§ **WORK INSTRUCTION**
Transcribe all of the records word for word, but omit the pictures.

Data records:

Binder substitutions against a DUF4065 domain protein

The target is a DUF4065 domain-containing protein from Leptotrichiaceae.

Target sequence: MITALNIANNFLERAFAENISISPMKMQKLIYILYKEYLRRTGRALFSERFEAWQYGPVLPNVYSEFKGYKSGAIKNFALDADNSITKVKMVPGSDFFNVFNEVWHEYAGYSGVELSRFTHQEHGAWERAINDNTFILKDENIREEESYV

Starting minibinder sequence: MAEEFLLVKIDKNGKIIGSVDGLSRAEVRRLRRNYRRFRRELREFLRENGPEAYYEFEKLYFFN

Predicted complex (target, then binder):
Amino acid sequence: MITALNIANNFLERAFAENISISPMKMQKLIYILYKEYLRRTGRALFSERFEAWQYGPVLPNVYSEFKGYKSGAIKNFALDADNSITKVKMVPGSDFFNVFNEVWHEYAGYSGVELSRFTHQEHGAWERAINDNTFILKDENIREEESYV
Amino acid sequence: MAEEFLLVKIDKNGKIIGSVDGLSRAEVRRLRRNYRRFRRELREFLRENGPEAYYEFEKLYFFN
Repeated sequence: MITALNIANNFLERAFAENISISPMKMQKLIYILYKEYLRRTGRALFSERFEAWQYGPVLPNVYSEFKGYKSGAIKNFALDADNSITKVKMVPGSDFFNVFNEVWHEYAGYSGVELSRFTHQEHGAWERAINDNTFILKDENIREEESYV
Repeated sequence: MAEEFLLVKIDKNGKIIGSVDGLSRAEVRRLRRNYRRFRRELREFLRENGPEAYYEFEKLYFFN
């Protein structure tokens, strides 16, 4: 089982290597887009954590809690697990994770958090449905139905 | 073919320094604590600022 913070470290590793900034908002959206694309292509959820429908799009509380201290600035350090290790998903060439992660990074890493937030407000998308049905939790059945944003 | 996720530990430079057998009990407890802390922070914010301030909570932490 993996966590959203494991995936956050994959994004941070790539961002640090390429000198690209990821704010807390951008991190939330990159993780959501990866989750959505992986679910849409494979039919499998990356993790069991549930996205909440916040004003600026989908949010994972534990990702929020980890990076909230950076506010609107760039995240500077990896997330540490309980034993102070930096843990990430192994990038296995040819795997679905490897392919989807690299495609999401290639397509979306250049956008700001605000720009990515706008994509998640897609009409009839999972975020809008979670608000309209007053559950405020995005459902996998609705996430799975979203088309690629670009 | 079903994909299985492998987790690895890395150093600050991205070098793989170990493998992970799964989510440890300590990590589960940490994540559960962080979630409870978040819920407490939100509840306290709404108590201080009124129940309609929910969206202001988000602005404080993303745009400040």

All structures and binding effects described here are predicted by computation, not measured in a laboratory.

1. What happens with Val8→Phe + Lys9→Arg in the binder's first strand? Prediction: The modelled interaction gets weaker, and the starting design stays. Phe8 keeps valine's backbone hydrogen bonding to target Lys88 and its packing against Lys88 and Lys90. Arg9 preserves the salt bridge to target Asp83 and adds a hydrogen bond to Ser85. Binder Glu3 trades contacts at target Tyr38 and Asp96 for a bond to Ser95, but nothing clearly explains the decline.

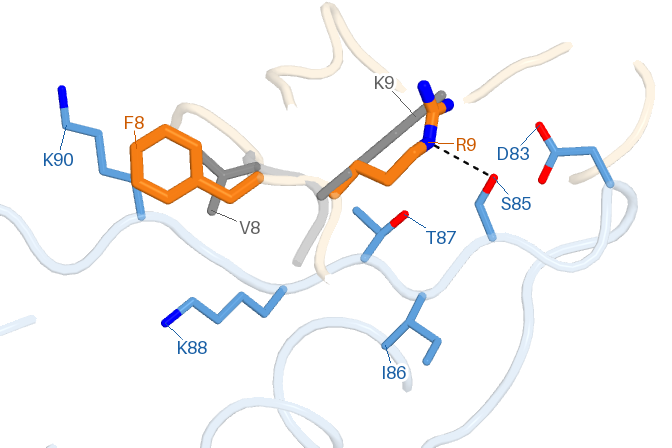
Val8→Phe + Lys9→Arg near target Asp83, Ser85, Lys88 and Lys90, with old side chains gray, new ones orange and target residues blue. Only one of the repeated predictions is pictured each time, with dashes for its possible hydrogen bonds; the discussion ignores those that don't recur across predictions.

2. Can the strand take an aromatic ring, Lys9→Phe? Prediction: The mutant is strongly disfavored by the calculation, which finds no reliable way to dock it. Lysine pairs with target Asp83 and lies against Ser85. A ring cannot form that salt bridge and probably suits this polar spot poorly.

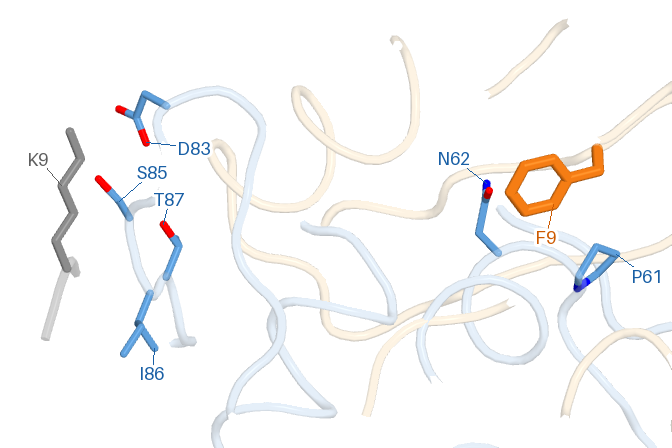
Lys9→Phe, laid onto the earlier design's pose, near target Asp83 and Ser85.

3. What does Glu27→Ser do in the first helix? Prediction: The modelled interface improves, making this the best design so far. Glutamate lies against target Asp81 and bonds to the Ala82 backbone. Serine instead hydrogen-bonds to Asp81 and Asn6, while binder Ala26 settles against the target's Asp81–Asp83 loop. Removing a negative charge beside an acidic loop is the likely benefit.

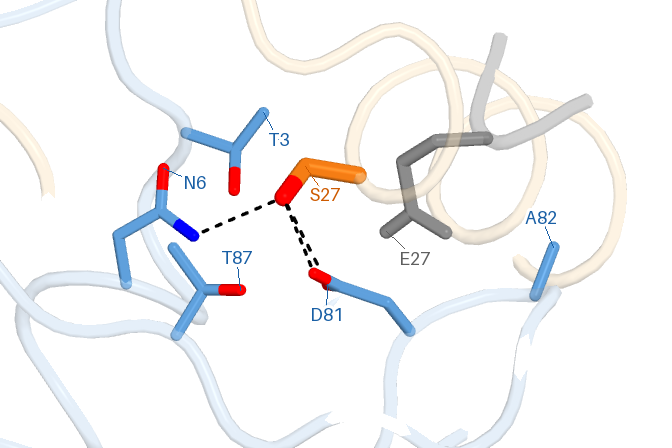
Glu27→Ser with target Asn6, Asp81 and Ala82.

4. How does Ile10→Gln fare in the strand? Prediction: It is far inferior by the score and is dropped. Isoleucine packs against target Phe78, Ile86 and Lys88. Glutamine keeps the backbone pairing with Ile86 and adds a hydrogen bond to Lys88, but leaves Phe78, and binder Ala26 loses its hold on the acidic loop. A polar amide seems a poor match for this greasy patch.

§ **ANSWER SECTION**
Binder substitutions against a DUF4065 domain protein

The target is a DUF4065 domain-containing protein from Leptotrichiaceae.

Target sequence: MITALNIANNFLERAFAENISISPMKMQKLIYILYKEYLRRTGRALFSERFEAWQYGPVLPNVYSEFKGYKSGAIKNFALDADNSITKVKMVPGSDFFNVFNEVWHEYAGYSGVELSRFTHQEHGAWERAINDNTFILKDENIREEESYV

Starting minibinder sequence: MAEEFLLVKIDKNGKIIGSVDGLSRAEVRRLRRNYRRFRRELREFLRENGPEAYYEFEKLYFFN

Predicted complex (target, then binder):
Amino acid sequence: MITALNIANNFLERAFAENISISPMKMQKLIYILYKEYLRRTGRALFSERFEAWQYGPVLPNVYSEFKGYKSGAIKNFALDADNSITKVKMVPGSDFFNVFNEVWHEYAGYSGVELSRFTHQEHGAWERAINDNTFILKDENIREEESYV
Amino acid sequence: MAEEFLLVKIDKNGKIIGSVDGLSRAEVRRLRRNYRRFRRELREFLRENGPEAYYEFEKLYFFN
Repeated sequence: MITALNIANNFLERAFAENISISPMKMQKLIYILYKEYLRRTGRALFSERFEAWQYGPVLPNVYSEFKGYKSGAIKNFALDADNSITKVKMVPGSDFFNVFNEVWHEYAGYSGVELSRFTHQEHGAWERAINDNTFILKDENIREEESYV
Repeated sequence: MAEEFLLVKIDKNGKIIGSVDGLSRAEVRRLRRNYRRFRRELREFLRENGPEAYYEFEKLYFFN
């Protein structure tokens, strides 16, 4: 089982290597887009954590809690697990994770958090449905139905 | 073919320094604590600022 913070470290590793900034908002959206694309292509959820429908799009509380201290600035350090290790998903060439992660990074890493937030407000998308049905939790059945944003 | 996720530990430079057998009990407890802390922070914010301030909570932490 993996966590959203494991995936956050994959994004941070790539961002640090390429000198690209990821704010807390951008991190939330990159993780959501990866989750959505992986679910849409494979039919499998990356993790069991549930996205909440916040004003600026989908949010994972534990990702929020980890990076909230950076506010609107760039995240500077990896997330540490309980034993102070930096843990990430192994990038296995040819795997679905490897392919989807690299495609999401290639397509979306250049956008700001605000720009990515706008994509998640897609009409009839999972975020809008979670608000309209007053559950405020995005459902996998609705996430799975979203088309690629670009 | 079903994909299985492998987790690895890395150093600050991205070098793989170990493998992970799964989510440890300590990590589960940490994540559960962080979630409870978040819920407490939100509840306290709404108590201080009124129940309609929910969206202001988000602005404080993303745009400040």

All structures and binding effects described here are predicted by computation, not measured in a laboratory.

1. What happens with Val8→Phe + Lys9→Arg in the binder's first strand? Prediction: The modelled interaction gets weaker, and the starting design stays. Phe8 keeps valine's backbone hydrogen bonding to target Lys88 and its packing against Lys88 and Lys90. Arg9 preserves the salt bridge to target Asp83 and adds a hydrogen bond to Ser85. Binder Glu3 trades contacts at target Tyr38 and Asp96 for a bond to Ser95, but nothing clearly explains the decline.

Val8→Phe + Lys9→Arg near target Asp83, Ser85, Lys88 and Lys90, with old side chains gray, new ones orange and target residues blue. Only one of the repeated predictions is pictured each time, with dashes for its possible hydrogen bonds; the discussion ignores those that don't recur across predictions.

2. Can the strand take an aromatic ring, Lys9→Phe? Prediction: The mutant is strongly disfavored by the calculation, which finds no reliable way to dock it. Lysine pairs with target Asp83 and lies against Ser85. A ring cannot form that salt bridge and probably suits this polar spot poorly.

Lys9→Phe, laid onto the earlier design's pose, near target Asp83 and Ser85.

3. What does Glu27→Ser do in the first helix? Prediction: The modelled interface improves, making this the best design so far. Glutamate lies against target Asp81 and bonds to the Ala82 backbone. Serine instead hydrogen-bonds to Asp81 and Asn6, while binder Ala26 settles against the target's Asp81–Asp83 loop. Removing a negative charge beside an acidic loop is the likely benefit.

Glu27→Ser with target Asn6, Asp81 and Ala82.

4. How does Ile10→Gln fare in the strand? Prediction: It is far inferior by the score and is dropped. Isoleucine packs against target Phe78, Ile86 and Lys88. Glutamine keeps the backbone pairing with Ile86 and adds a hydrogen bond to Lys88, but leaves Phe78, and binder Ala26 loses its hold on the acidic loop. A polar amide seems a poor match for this greasy patch.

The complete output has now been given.